Now based in London, United Kingdom since 2012, Monika was born in Poland, and graduated from The European Academy of Photography in Warsaw and the Wojciech Gerson’s National School of Fine Arts. After that she moved to Paris, where she photographed the life of the city and its artistic Bohemia, and had her first solo show. Living a vagabond lifestyle and travelling approximately 180 places in Europe and New York, Monika created a photography project called 'Travel no End', a poetic documentary journal of contemplating daily life in its deepest form, comprising of 200 prints. She first gained attention with her transgressive photography series and art-film called 'Chernobyl of Love' (2012), filmed in Ukraine, near the ruins of the 1986 nuclear accident.
Monika mainly focuses on black and white conceptual and fine art photography, addressing the cultural constructions of memory, history and trauma, identity, consumerism, and sexuality.
Monika shares with us her photography project NOSTALGIA and in her own words she tells a poetic and emotional story of an immigrant's remembrance of a life disrupted by war.
Cold earth and blackened gunmetal. Taking with you only the most precious and essential. Cast alone amongst thousands; forced, overnight, to leave their home, their family, their animals, and the places they love; fractious, precarious, putting their lives in the hands of strangers. You still feel it, every moment. It’s hard to forget who you used to be, and what was once yours. The new identity is painful, one described by your nationality, an absence, and the place where your heart still lies.
Through memories, you belong to a different place, landscape, climate, and environment. In your homeland the seasons had another smell and colour; the rain felt different, the sun was warmer on your face; the fruit sweeter; the trees rustled unlike anywhere else. These surroundings shaped you, and made you remember who you are, and where you came from.
You are a stranger in a new place. People don’t trust you. Under apparent kindness, eventually hostility will emerge. They don’t know if you are a victim or aggressor, but you are indifferent to their judgement. You are tied to your nostalgia, which kills you every day.
Overburdened by memory, you dream about a return to the land where you left your soul.
But is it possible? Will there be anything to come back to? Can your motherland still your home?

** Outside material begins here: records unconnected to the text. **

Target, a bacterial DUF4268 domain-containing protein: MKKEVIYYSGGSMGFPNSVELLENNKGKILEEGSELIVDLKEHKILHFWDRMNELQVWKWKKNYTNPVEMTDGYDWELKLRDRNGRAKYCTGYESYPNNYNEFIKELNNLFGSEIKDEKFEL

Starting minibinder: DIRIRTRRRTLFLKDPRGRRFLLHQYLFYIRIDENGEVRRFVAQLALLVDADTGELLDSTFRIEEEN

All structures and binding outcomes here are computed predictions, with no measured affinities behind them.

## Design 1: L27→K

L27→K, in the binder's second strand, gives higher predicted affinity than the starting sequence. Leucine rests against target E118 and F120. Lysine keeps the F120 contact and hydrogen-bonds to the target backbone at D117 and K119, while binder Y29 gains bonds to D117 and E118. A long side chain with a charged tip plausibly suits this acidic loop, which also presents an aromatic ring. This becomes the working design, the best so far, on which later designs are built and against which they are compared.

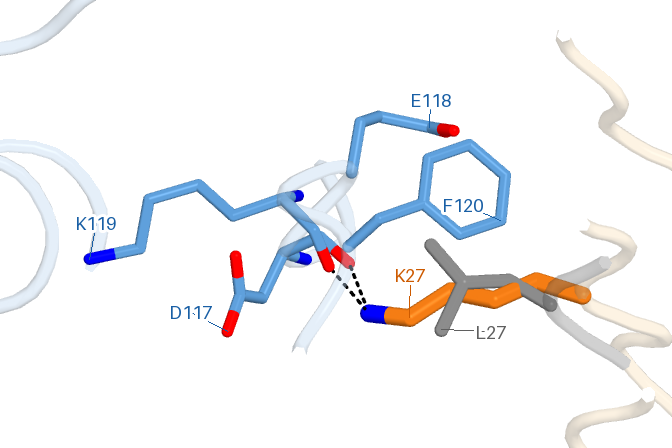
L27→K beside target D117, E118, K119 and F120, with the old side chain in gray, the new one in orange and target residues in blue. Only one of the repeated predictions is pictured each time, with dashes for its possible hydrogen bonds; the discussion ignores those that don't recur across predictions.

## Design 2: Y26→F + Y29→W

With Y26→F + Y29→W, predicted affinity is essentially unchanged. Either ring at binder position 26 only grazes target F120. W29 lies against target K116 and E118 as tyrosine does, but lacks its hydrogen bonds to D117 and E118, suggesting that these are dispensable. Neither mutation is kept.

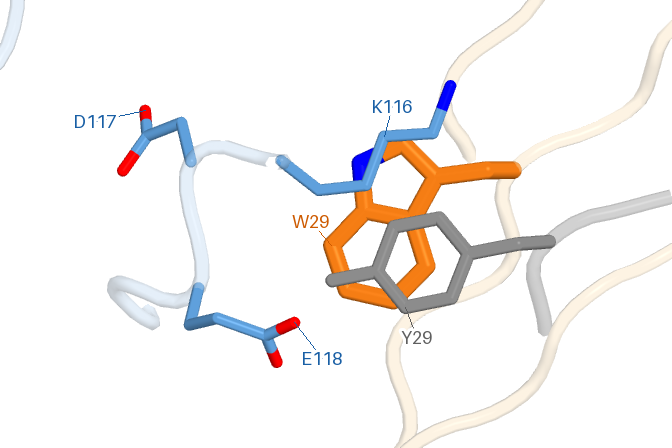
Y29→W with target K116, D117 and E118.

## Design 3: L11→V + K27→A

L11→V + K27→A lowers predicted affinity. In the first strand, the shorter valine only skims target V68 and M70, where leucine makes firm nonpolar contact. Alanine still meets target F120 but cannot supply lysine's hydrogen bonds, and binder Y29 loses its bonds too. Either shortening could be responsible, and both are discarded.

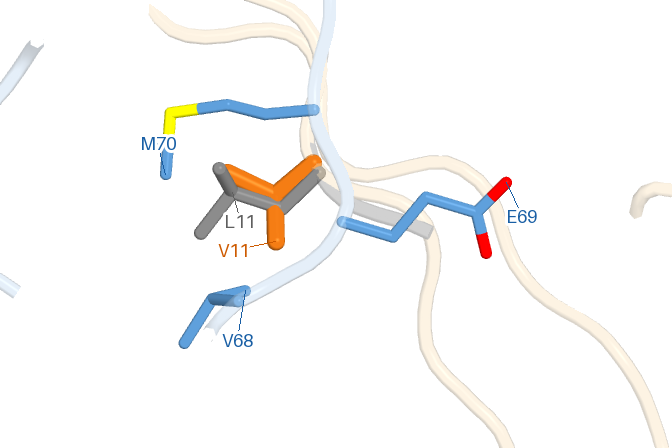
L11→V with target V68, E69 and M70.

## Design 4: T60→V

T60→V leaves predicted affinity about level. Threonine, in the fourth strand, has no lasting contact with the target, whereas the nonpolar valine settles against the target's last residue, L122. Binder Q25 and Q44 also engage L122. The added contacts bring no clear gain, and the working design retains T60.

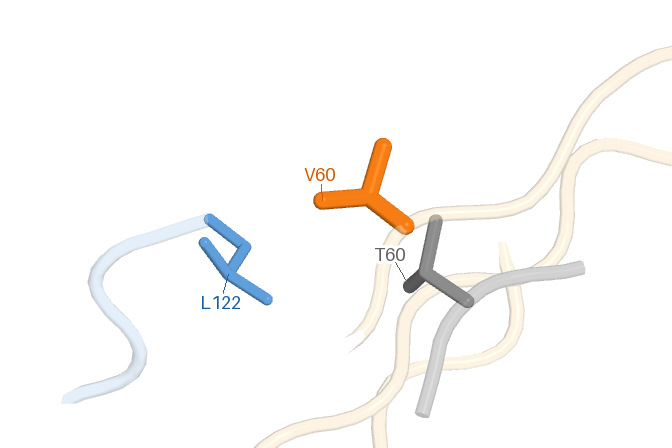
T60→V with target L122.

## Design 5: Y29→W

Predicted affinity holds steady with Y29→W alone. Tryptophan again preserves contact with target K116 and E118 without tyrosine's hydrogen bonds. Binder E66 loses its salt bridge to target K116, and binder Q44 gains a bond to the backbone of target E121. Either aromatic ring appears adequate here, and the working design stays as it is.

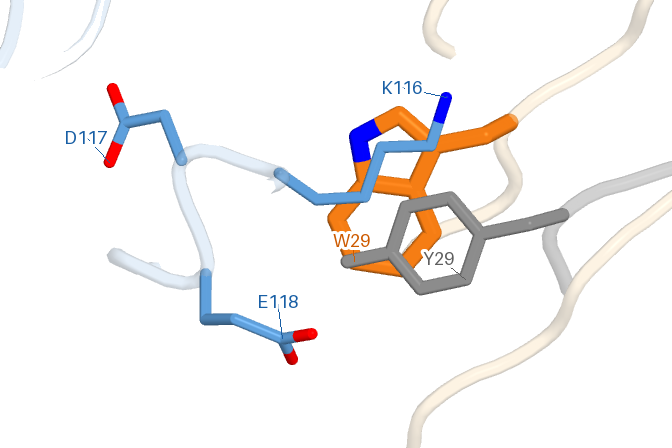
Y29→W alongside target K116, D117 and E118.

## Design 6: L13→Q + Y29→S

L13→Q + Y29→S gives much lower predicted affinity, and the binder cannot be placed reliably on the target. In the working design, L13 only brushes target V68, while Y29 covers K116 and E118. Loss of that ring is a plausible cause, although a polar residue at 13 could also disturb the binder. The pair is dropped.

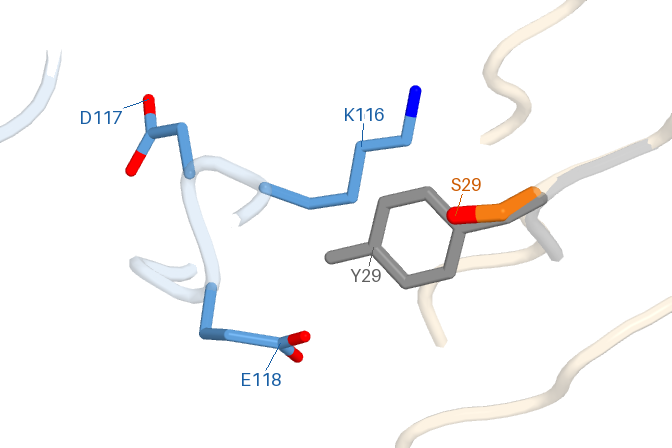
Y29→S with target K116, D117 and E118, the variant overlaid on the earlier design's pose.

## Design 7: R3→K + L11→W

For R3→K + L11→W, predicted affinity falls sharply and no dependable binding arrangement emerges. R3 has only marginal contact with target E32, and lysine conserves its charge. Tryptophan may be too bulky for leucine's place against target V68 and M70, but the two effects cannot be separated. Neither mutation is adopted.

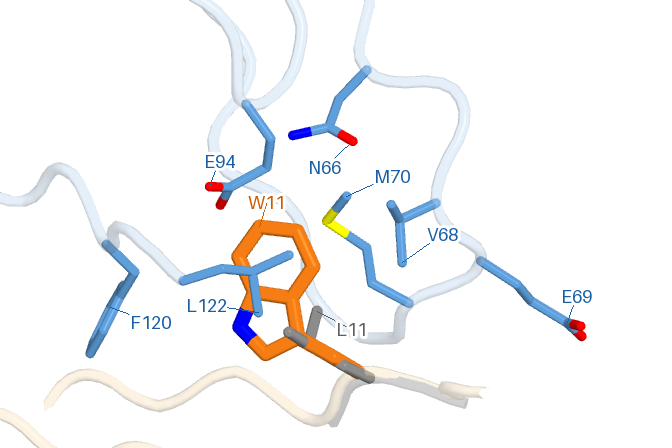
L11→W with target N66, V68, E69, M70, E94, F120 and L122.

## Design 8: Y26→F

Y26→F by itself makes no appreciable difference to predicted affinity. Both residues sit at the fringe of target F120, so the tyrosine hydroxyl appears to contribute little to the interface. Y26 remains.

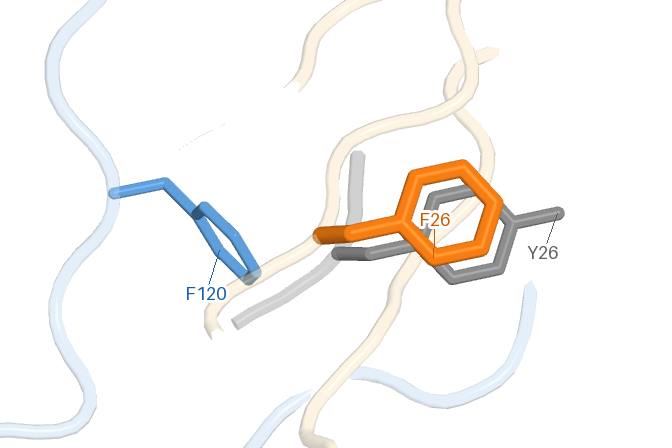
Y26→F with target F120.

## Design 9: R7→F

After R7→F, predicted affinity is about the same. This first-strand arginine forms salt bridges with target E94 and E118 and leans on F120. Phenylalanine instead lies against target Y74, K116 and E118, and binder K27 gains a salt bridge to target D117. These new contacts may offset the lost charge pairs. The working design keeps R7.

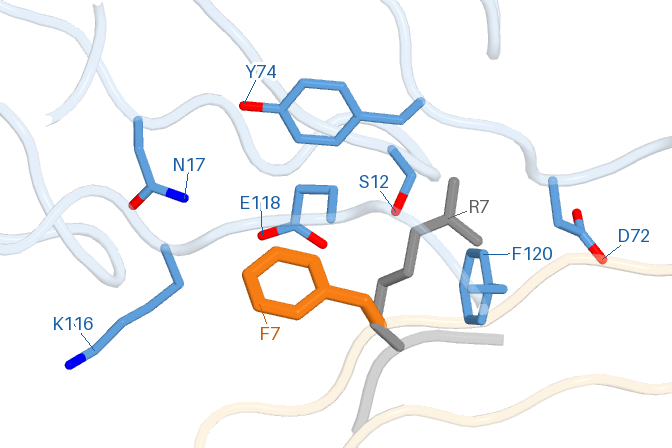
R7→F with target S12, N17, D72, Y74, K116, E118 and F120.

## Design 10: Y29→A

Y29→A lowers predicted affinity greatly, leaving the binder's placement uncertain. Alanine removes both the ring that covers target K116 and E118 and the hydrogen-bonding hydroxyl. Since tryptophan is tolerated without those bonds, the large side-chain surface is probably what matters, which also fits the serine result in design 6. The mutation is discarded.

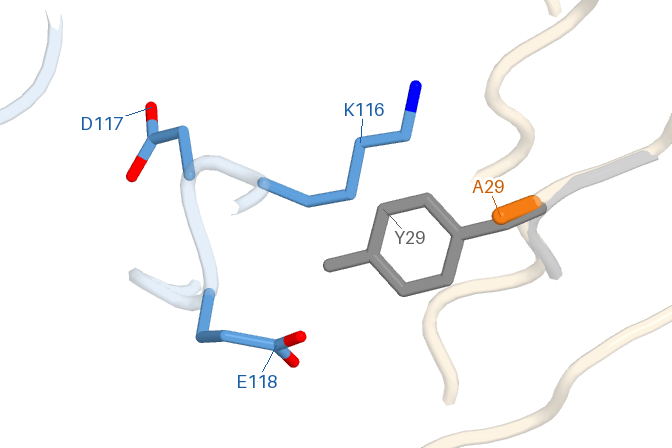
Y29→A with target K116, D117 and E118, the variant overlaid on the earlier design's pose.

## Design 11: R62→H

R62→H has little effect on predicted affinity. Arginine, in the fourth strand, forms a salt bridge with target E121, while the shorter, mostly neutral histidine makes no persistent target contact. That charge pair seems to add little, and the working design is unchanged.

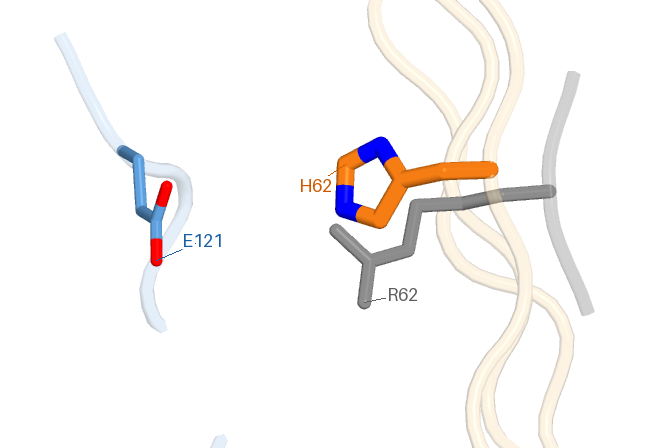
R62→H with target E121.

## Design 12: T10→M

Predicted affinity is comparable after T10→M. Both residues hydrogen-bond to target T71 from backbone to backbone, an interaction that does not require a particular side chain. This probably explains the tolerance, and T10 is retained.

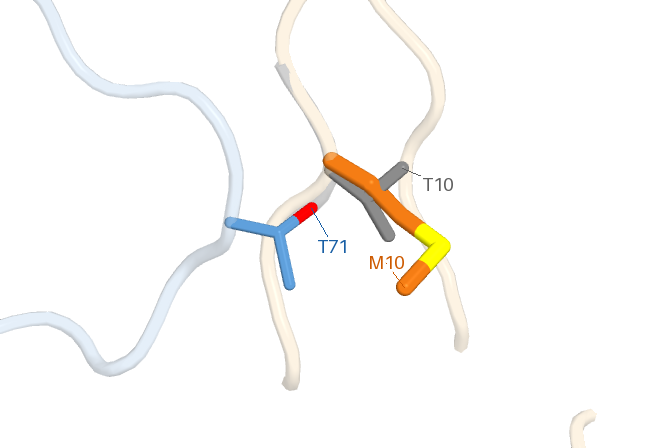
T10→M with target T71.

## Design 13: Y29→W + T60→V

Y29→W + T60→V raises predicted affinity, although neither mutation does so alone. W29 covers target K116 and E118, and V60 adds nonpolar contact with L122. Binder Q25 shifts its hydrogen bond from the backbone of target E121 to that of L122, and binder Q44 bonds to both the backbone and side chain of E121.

Does a past life that was razed to the ground have any chance of being reborn? If so, in what form? How to recognise people you don’t know anymore? Will they recognise you? Will your memory survive in them, or will you be forever a stranger? How to forget those who suffered: killed, raped, displaced, and robbed of everything that is human? For how long should one remember the barbarity of the enemy, and how can we ensure their crimes will not fade from the pages of history books? How will they not become rationalised to people of good will? Will the world forgive and forget too soon?
These invaders never respect occupied lands and the human beings who created their own worlds there. Filled with contempt and hatred, they wipe out every shred of past existence. They are ready to uproot every tree, annihilate every home, burn libraries, museums, galleries, bomb opera houses and theatres to install a new order, culture, and new language.
Despite the immensity of their cruelty, no punishment has ever befallen them, or will.
For history, the death of the masses means nothing. The games of clowns and psychopaths at war one day end. Weaponised human bodies are finite and cannot fight forever. The idea of peace sounds enthusiastic, but rebuilding takes time and wounds never heal. They will live on in the next generations, as trauma, and collective memory.
Afterwards, is it possible to return, and to what end? What of those who had to flee somewhere to a foreign land, to start again amongst seemingly friendly people?
Emigrant limbo: the state between two different pasts. Arriving in a new land is also history.
In the end, it appears NOSTALGIA is a state between reality and sleep; a haven, a place of exile and eternal seclusion, where you can immerse yourself in a childhood landscape outside the contemporary narrative.
A kaleidoscope. You shift the images in your head, one on top of another, and turn them upside down: colours, smells, sounds, feelings and events mix, one in the other. For a moment, you’re where you belong — no longer a stranger.
In nostalgia, every time you close your eyes, you reach home. You didn’t die, and you will survive.